Jika perairan sungai mahakam telah tercemar racun-racun limbah tambang, “Pesut Mahakam” menyisakan cerita sejarah kelam.
IUP (Ijin Usaha Pertambangan) Kaltim terdapat 1.190 Izin Usaha Penambangan (IUP) dan 625 izin di Kabupaten Kutai Kartanegara. Di Kecamatan Samboja terdapat 90 izin pertambangan. Di Bukit Soeharto pun terdapat 44 izin tambang, kebijakan tanpa kebajikan. (sumber data : Jatam Kaltim).

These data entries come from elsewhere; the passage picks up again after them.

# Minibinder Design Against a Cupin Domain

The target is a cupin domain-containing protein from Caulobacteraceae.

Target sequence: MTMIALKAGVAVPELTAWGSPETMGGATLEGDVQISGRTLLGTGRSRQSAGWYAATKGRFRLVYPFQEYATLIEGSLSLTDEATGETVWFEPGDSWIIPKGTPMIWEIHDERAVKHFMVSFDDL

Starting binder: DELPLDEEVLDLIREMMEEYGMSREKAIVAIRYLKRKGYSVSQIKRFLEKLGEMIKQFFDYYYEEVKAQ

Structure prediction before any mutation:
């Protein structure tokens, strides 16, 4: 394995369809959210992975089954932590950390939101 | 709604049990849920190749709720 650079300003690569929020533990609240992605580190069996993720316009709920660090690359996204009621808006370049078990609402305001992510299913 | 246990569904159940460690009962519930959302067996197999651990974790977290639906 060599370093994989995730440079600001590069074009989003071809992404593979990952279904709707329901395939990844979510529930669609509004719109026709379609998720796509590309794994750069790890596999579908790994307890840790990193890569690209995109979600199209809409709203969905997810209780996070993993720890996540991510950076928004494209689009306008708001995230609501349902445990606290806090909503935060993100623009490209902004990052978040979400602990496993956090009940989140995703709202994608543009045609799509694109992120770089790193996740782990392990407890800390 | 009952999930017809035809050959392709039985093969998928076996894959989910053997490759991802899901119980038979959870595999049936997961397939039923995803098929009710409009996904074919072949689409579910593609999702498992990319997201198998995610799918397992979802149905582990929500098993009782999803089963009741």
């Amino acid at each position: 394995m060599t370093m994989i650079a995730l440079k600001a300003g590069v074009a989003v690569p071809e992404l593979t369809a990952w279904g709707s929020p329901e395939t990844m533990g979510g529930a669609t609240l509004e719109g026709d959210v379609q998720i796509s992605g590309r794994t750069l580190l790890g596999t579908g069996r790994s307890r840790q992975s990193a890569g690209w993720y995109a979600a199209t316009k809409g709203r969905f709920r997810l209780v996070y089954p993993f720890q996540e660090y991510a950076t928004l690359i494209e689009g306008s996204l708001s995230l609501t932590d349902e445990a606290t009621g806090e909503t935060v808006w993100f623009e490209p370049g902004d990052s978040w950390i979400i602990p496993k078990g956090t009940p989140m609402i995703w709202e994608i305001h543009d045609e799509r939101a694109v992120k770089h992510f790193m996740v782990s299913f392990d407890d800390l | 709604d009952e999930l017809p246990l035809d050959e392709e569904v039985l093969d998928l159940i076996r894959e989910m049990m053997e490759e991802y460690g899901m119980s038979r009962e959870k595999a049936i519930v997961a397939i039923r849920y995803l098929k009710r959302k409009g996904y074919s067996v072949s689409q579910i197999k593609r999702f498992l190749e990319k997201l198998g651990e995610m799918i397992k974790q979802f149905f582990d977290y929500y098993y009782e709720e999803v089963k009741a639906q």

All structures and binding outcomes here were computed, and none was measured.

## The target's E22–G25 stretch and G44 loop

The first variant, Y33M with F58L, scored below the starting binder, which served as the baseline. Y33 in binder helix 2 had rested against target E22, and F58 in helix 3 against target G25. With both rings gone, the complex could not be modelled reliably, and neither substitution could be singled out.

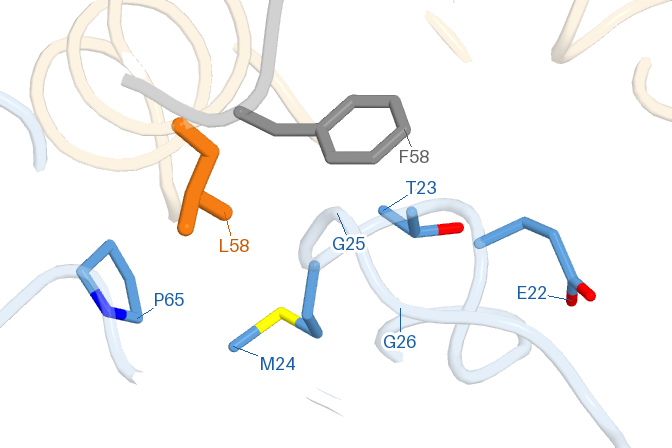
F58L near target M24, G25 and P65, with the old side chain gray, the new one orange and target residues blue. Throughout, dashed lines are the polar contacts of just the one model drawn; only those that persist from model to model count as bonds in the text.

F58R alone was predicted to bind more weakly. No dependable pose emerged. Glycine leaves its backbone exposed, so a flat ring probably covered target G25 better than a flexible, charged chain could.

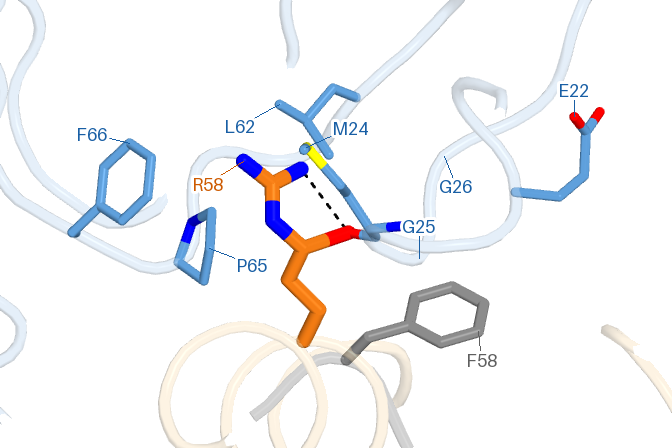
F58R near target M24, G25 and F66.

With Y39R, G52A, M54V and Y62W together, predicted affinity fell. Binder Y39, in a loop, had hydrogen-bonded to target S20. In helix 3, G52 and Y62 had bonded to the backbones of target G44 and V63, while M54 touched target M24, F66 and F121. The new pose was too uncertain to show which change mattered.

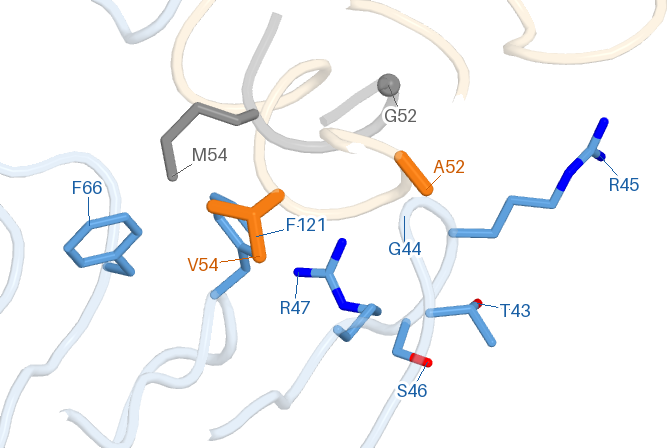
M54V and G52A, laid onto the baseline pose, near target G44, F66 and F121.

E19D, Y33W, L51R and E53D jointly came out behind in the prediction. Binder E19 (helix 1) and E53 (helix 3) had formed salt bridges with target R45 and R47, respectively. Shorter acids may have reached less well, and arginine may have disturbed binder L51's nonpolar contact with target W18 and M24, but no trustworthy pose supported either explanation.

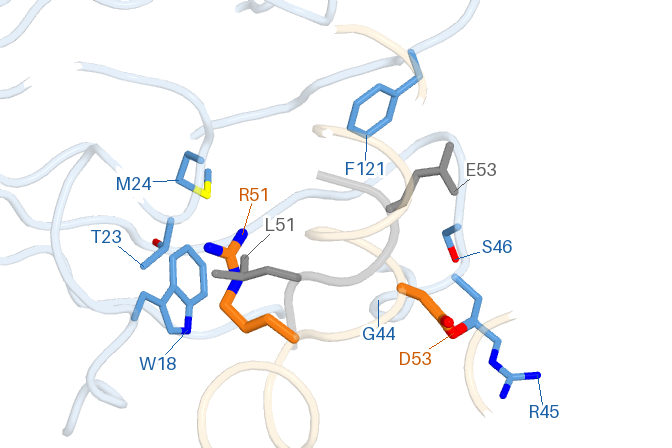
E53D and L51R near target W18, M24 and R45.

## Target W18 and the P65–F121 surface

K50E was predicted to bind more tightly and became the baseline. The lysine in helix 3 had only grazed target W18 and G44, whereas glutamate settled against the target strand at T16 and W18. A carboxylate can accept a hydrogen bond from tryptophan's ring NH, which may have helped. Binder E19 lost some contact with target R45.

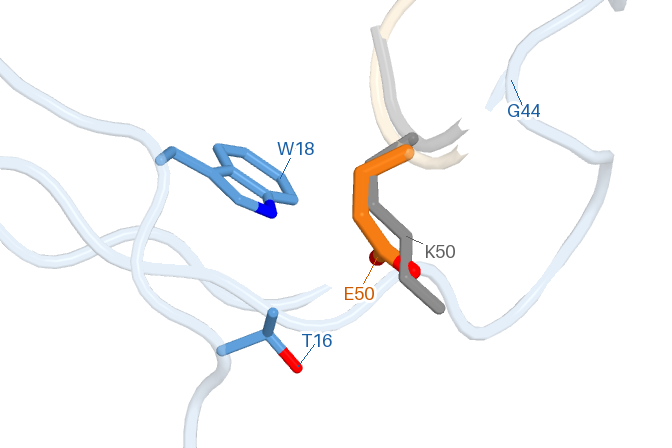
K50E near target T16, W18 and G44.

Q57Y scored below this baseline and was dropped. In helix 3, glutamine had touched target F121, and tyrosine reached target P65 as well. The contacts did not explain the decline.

Sudah 36 kematian anak tak berdosa ditelan lubang tambang, menjadi utang yang harus ditebus negara. Kalau Kaltim sebagai Paru-paru dunia, bukankah upaya kita ialah “Merawatnya” agar tetap sehat, sama halnya seperti yang dihimbau kutipan sebungkus rokok “Merokok dapat menyebabkan kanker paru-paru, dsb.”
Masih layakkah maksud slogan “Kaltim Green (Hijau) seperti yang terpapar jelas depan “Kantor Gubernur Kaltim,”sementara disekeliling taman dan pinggiran Kota pepohonan rindang banyak hilang dan dedaunan banyak “Layu”?
Kita hari ini dilanda dilema, antara Ibu Kota dan Ibu Tiri yang kejam ditanah pangkuan Ibu Pertiwi. Antusias politisi memang menggebu dengan satu “Ketuk Palu” tanpa kaku, atau ragu.
Idealnya, “Rakyat” harusnya menjadi “Raja” yang harus dilayani, bukan diperbudak atas kenikmatan Sumber Daya Alam (SDA), dieksploitasi, eksplorasi, dan ekspansi demi terakumulasi kapital yang akan diimpor keluar negeri.
Semoga kita semua memikirkan jangka panjang, tidak terlarut mengikuti arus yang tengah bergelombang elok membawa bencana bahaya, tanpa ditempa dengan pengetahuan yang kritis dan akal sehat serta dibekali budi nurani.